Il risultato fu che, come hanno peraltro già rilevato storici insospettabili, “i cristiani gestivano uno stato sociale in miniatura all’interno di un impero che in gran parte era privo di servizi sociali” (pag. 151). Ma questo fu possibile solo perchè “il Cristanesimo creò le congregazioni, vere e proprie comunità di credenti che organizzavano la loro vita intorno alla loro affiliazione religiosa” (pag. 152). Detto in parole povere e per quanto politicamente scorretto possa apparire oggi: il mondo antico progredì nella misura in cui lasciò diffondere pubblicamente il Cristianesimo, da Oriente a Occidente. Davvero allora avere più religione volle dire, molto pragmaticamente, più progresso e benessere, in senso lato. Con il che si dimostra – se ancora ve ne fosse bisogno – che il modo di concepire Dio non è estraneo allo sviluppo di una civiltà. Se i malati, anziani o incurabili, ad esempio, iniziarono a vedersi riconosciuta la loro dignità questo lo si deve primcipalmente ai cristiani che portando il Vangelo in quella società fatalista decretarono finalmente la scomparsa di un paganesimo dominante disumano e cinico. Insomma, per citare qualche dato, “è del tutto plausibile che le cure offerte dai cristiani possano aver ridotto la mortalità di almeno due terzi!” (pag. 157), un numero assolutamente clamoroso se si considera che la sanità pubblica come la intendiamo noi oggi era ancora molto al di là da venire.

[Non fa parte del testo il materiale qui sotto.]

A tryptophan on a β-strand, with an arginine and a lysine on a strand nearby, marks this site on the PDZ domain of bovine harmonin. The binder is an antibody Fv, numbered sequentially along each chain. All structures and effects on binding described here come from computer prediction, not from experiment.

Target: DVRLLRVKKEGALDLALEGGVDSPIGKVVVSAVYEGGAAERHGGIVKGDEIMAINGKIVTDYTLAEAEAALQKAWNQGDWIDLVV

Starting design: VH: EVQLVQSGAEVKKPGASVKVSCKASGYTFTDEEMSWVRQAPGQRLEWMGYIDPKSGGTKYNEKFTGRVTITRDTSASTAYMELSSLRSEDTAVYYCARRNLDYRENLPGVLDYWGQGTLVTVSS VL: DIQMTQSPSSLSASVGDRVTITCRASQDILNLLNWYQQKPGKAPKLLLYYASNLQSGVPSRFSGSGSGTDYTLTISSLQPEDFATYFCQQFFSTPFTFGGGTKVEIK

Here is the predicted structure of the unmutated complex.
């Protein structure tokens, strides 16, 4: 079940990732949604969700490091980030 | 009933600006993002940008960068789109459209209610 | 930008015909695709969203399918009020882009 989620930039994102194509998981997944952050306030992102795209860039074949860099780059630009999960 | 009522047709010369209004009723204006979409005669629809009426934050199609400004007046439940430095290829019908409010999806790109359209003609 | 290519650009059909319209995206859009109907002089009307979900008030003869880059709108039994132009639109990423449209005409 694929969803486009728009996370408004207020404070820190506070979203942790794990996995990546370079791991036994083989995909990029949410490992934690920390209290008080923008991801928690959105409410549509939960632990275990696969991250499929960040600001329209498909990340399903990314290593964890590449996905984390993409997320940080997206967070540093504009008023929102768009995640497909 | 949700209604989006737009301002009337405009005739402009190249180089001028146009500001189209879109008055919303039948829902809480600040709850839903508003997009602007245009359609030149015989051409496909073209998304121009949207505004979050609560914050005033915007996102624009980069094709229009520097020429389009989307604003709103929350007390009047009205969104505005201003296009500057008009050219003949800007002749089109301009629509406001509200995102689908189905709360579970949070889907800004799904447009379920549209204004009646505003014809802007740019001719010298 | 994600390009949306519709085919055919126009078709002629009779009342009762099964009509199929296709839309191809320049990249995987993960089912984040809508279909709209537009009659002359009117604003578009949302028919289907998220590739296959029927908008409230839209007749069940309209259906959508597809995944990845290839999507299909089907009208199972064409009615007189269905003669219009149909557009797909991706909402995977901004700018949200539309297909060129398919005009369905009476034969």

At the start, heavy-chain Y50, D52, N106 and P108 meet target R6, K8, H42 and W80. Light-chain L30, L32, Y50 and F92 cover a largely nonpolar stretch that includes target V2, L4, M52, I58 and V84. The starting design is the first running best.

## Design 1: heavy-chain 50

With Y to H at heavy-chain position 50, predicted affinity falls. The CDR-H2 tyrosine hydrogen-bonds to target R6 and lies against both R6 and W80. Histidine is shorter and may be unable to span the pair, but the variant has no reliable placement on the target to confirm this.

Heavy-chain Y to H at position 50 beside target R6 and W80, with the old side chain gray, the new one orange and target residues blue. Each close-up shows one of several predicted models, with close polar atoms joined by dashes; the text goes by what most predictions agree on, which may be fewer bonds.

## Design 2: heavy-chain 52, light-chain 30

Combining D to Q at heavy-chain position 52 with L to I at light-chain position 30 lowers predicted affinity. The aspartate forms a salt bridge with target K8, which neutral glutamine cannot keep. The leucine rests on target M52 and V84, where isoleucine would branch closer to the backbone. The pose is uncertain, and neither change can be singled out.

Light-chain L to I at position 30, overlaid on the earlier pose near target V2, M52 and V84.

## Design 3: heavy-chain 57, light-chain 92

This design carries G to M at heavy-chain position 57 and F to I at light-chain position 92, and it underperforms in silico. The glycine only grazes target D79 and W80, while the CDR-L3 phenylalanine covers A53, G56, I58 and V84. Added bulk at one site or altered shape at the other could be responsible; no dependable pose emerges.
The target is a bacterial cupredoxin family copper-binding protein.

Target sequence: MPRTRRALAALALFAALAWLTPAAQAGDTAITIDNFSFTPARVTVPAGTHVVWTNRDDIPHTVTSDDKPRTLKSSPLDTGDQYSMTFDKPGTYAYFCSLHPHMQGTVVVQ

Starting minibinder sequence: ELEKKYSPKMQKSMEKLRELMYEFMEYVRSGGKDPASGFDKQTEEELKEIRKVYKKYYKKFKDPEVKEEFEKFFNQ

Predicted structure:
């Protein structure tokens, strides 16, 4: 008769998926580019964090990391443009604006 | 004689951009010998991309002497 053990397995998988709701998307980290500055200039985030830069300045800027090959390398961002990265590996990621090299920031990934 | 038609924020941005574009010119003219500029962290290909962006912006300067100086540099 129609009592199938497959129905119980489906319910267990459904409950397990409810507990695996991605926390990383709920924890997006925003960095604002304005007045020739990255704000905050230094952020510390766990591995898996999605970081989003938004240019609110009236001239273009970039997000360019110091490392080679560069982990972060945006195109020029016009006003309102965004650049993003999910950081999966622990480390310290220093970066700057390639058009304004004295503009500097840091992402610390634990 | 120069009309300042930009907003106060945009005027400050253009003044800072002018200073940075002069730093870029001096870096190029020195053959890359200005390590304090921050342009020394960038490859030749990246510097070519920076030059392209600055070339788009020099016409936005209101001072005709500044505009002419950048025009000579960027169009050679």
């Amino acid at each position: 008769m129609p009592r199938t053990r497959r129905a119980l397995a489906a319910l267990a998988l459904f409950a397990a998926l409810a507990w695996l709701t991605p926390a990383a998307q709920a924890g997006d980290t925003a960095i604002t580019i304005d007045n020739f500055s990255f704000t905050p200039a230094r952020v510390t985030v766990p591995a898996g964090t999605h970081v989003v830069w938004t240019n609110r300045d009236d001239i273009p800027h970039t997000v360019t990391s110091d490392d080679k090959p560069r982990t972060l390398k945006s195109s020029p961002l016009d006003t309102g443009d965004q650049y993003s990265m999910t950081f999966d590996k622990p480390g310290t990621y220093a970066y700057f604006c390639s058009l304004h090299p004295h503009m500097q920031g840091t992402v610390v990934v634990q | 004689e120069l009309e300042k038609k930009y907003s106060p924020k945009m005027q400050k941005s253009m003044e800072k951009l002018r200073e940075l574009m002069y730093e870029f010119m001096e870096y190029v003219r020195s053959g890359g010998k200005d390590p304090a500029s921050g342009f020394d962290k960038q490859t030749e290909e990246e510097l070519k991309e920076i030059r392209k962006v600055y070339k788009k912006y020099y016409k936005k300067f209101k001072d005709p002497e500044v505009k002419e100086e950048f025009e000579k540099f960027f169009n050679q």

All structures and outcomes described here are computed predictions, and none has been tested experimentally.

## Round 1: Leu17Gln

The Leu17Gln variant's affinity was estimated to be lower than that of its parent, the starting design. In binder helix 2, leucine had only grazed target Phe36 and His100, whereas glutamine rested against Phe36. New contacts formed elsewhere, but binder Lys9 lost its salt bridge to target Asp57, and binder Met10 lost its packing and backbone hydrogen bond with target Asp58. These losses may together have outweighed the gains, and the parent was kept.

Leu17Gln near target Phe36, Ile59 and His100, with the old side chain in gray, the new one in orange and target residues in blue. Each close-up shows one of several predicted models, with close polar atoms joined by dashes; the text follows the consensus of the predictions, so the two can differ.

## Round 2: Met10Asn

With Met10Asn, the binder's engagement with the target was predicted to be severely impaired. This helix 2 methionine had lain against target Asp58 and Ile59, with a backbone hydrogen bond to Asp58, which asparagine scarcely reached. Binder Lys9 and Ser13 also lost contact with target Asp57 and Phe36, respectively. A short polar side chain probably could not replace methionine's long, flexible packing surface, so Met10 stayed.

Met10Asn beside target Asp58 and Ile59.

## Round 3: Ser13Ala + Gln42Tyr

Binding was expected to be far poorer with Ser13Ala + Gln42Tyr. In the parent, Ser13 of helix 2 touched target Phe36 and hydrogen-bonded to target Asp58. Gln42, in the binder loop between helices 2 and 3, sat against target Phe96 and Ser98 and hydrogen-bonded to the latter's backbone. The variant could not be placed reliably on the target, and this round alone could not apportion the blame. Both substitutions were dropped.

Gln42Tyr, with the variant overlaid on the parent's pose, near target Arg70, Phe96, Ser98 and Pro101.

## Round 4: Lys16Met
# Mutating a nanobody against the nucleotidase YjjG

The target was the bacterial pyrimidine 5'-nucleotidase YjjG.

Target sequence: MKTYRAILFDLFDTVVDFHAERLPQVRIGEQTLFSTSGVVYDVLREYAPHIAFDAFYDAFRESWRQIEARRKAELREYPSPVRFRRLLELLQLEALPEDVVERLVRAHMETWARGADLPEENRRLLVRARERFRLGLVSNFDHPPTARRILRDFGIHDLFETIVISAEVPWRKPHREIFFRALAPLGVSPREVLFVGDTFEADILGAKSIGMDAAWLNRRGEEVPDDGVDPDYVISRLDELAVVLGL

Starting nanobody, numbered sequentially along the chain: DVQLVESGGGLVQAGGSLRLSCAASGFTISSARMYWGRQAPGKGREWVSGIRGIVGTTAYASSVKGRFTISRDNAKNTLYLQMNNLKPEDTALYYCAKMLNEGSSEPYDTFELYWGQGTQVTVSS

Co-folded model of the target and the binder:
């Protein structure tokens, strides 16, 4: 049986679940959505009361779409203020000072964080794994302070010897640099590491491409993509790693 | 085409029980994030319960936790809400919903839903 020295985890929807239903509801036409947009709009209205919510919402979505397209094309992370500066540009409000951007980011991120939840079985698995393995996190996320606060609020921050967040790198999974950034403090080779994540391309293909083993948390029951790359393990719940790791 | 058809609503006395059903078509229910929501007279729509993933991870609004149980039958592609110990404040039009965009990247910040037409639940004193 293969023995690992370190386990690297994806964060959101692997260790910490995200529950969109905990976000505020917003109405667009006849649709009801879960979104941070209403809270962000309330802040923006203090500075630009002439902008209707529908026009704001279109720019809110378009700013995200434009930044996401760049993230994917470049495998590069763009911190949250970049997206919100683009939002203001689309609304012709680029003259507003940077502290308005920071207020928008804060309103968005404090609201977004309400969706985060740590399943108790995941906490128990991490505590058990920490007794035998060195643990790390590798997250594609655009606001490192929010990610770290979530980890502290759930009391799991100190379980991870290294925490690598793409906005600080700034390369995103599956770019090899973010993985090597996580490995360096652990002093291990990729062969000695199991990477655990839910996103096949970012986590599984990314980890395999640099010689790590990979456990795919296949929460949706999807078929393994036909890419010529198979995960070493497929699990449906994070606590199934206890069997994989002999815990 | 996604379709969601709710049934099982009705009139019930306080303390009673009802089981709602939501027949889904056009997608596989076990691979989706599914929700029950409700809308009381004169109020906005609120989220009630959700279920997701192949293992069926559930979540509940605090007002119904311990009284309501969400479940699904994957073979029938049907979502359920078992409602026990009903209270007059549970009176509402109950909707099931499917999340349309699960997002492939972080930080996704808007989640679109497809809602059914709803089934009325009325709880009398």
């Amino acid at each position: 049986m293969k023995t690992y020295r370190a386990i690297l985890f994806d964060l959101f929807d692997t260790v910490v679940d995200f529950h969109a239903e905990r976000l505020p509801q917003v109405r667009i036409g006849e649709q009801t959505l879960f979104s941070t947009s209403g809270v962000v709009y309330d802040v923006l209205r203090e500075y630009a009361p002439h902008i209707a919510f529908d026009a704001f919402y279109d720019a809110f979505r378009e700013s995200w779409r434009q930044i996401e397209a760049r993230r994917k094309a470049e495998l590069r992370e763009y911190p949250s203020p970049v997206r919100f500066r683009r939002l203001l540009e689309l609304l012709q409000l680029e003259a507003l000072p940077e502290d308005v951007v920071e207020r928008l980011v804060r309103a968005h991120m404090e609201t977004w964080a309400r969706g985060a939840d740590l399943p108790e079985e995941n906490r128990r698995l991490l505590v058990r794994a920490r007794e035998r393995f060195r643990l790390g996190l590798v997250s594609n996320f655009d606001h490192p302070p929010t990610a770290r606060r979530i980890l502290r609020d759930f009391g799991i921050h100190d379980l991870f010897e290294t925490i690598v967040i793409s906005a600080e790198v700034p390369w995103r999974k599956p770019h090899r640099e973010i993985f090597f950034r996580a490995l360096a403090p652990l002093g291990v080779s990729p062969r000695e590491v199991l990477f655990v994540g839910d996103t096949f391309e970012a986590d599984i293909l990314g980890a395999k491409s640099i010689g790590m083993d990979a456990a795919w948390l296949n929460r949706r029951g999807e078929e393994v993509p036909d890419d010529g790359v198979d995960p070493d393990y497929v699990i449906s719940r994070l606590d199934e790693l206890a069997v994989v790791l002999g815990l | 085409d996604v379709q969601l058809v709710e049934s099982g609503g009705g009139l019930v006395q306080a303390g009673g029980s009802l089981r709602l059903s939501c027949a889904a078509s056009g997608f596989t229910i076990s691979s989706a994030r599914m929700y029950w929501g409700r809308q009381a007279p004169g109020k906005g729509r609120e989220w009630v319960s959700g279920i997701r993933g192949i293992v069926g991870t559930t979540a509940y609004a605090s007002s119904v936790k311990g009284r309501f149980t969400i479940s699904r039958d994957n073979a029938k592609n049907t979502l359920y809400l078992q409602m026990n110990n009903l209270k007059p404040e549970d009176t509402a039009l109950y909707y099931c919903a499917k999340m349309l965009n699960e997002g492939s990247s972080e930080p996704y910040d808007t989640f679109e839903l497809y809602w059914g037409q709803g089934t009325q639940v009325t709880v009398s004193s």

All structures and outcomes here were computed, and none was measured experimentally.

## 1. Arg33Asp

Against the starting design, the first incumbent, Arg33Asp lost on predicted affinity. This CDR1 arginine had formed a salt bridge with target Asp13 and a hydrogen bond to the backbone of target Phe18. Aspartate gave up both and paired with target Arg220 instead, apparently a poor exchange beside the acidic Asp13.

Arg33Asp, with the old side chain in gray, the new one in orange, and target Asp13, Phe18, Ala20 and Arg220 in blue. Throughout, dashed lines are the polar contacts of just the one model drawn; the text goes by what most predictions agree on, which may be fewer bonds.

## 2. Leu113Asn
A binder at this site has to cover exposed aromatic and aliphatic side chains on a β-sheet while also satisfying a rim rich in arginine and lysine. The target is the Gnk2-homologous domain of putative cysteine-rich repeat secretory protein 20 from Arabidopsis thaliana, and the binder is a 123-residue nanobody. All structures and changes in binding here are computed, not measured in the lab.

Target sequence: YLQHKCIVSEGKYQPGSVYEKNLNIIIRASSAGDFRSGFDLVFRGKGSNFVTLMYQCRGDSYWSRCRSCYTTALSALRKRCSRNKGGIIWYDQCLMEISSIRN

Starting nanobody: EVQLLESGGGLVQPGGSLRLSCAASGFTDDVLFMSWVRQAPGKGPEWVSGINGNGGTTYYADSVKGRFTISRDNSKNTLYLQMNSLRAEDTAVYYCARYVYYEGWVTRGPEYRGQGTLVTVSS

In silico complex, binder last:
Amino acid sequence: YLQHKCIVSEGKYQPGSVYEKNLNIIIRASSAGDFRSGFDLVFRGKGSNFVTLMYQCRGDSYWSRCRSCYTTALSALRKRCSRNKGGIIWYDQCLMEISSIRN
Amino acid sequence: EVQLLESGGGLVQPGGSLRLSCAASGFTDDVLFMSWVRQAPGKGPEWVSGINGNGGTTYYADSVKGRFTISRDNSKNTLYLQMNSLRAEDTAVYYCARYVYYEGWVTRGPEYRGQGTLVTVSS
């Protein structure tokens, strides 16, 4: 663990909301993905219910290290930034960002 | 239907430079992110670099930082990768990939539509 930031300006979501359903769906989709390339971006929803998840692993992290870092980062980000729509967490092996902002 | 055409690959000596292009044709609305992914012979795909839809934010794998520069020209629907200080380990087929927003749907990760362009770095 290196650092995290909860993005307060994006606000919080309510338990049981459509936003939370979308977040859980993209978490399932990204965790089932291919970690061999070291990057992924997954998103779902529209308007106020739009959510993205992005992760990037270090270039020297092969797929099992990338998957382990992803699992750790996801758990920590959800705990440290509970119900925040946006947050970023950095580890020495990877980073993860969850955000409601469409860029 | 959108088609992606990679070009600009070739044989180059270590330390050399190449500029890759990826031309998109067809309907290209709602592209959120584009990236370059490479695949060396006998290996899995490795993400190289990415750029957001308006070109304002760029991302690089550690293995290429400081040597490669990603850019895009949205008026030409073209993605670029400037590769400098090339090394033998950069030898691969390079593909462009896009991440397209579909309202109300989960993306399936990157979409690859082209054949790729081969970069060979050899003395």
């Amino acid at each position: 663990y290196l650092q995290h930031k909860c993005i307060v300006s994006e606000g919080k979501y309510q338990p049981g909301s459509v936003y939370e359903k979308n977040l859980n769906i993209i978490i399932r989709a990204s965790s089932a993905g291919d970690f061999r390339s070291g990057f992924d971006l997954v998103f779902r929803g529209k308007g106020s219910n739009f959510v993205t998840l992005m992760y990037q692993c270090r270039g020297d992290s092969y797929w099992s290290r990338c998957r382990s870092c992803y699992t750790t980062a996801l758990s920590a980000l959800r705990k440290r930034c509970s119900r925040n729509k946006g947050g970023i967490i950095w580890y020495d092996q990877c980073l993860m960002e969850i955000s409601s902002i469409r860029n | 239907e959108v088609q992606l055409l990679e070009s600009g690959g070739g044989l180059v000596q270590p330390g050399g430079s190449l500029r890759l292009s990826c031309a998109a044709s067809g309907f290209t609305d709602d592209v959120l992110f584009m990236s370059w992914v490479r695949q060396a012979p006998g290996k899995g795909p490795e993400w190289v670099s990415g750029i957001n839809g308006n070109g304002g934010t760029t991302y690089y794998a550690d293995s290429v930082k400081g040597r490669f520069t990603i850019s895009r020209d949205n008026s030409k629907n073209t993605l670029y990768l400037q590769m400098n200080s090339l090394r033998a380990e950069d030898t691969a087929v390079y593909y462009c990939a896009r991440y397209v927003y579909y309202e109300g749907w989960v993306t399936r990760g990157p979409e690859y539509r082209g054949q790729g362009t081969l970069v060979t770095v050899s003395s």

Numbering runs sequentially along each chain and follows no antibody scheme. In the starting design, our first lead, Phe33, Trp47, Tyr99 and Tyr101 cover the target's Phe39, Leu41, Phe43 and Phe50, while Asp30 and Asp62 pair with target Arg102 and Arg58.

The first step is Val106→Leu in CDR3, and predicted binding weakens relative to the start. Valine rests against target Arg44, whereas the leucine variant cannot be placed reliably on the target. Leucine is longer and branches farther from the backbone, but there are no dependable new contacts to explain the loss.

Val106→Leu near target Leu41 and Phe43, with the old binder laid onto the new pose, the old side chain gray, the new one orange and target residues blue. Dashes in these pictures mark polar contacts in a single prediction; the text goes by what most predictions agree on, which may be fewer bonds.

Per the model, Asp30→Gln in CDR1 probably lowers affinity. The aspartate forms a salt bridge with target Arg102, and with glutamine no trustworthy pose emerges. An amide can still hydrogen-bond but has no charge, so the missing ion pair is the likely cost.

Analoghe erano le motivazioni che attraevano le donne, pure considerate socialmente prive di valore. In effetti, “le donne erano specialmente attirate dal Cristianesimo perché questo offriva loro una vita enormemente superiore a quella che avre
bbero altrimenti condotto […] in nessun gruppo sociale le donne erano uguali agli uomini, ma c’erano differenze sostanziali nel grado di disuguaglianza subita dalle donne nel mondo greco-romano. Le donne delle prime comunità cristiane stavano molto meglio delle loro controparti pagane ed ebree” (pag. 162), anche perchè i cristiani ripudiavano l’idea di abortire, o lascar morire una neonata, solo perchè femmina. Semmai, quando si confrontano “le circostanze in cui vivevano le donne pagane e quelle cristiane, ci si stupisce del fatto che non tutte le donne dell’Impero romano si siano precipitate in chiesa” (pag. 10). Con il che cade un altro dei luoghi-comuni riesumati ancora oggi nella polemica pubblica. D’altronde, a essere intellettualmente onesti, è noto che fin dai primi tempi le donne costituivano “la maggioranza” della comunità cristiana (pag. 161) al punto che per l’autore non sarebbe affatto fuorviante arrivare a sostenere che “l’ascesa del Cristianesimo fu opera delle donne” (pag. 180).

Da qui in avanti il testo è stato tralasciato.